*Activity*. Each line in the data holding "residues" should be listed.
+ + + + +
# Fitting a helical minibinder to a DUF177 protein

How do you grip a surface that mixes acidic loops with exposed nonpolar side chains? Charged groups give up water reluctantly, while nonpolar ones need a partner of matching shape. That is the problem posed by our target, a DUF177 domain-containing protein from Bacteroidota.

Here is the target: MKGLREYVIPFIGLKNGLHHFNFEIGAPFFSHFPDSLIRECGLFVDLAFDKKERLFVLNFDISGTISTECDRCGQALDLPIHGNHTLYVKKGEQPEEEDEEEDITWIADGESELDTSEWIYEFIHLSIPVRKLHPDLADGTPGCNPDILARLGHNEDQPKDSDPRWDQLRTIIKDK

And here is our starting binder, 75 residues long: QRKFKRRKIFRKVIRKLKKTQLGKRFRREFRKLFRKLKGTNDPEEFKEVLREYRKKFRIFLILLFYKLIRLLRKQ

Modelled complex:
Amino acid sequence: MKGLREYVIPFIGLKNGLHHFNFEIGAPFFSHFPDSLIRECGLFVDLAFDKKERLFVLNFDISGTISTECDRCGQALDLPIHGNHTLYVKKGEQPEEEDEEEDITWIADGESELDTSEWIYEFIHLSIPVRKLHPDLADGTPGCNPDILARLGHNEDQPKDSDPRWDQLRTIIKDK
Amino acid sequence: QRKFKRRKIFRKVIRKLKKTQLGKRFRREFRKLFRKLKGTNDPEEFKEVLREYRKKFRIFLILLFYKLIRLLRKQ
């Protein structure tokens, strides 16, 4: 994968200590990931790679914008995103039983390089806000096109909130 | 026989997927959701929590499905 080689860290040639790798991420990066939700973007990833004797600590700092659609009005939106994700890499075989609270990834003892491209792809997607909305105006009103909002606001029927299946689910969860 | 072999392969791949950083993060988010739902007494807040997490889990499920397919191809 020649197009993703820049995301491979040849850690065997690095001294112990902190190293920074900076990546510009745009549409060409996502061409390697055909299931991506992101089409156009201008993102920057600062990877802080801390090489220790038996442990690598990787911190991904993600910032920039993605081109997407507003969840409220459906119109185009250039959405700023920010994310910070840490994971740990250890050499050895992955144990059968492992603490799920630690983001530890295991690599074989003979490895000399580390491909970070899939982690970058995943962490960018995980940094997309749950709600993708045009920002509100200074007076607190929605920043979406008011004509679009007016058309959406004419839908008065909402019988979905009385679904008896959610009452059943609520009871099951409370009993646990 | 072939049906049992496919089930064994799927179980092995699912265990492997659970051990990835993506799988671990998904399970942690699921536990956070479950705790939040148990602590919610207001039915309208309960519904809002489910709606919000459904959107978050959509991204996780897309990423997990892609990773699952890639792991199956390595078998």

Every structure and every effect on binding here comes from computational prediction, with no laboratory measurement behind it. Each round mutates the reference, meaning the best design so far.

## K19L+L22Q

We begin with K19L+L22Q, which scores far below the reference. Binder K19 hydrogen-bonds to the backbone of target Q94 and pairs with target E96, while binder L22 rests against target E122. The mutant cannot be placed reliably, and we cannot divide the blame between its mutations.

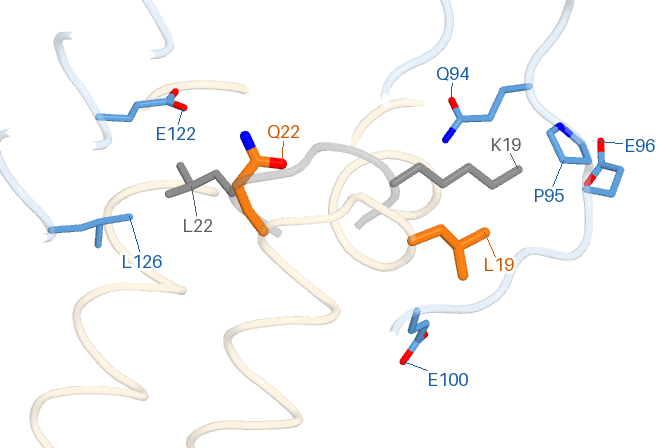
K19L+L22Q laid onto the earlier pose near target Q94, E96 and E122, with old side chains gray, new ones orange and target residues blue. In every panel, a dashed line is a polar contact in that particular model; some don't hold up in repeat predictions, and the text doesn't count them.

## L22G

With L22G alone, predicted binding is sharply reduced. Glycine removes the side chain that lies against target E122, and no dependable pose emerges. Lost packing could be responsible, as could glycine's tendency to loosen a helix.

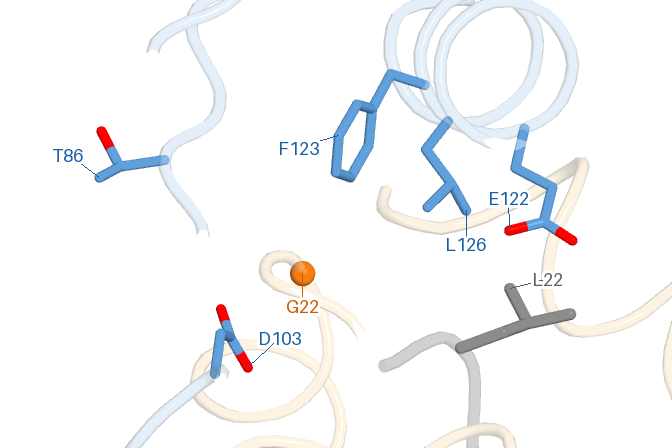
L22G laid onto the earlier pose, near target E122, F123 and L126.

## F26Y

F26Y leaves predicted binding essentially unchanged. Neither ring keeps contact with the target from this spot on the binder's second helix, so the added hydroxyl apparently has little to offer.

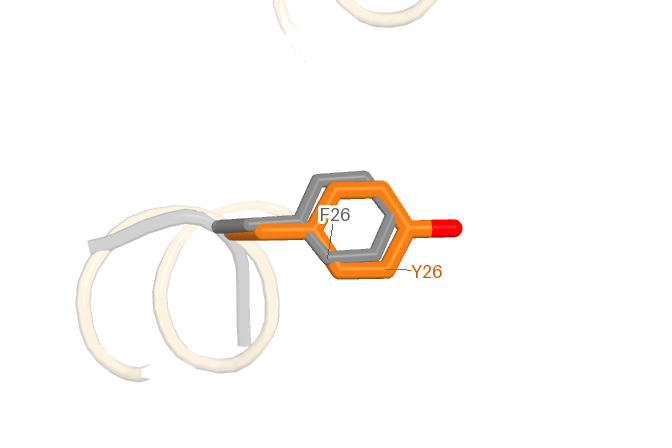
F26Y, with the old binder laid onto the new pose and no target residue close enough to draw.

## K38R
+ + + + +
*Exercise output*.
And here is our starting binder, 75 residues long: QRKFKRRKIFRKVIRKLKKTQLGKRFRREFRKLFRKLKGTNDPEEFKEVLREYRKKFRIFLILLFYKLIRLLRKQ
K19L+L22Q laid onto the earlier pose near target Q94, E96 and E122, with old side chains gray, new ones orange and target residues blue. In every panel, a dashed line is a polar contact in that particular model; some don't hold up in repeat predictions, and the text doesn't count them.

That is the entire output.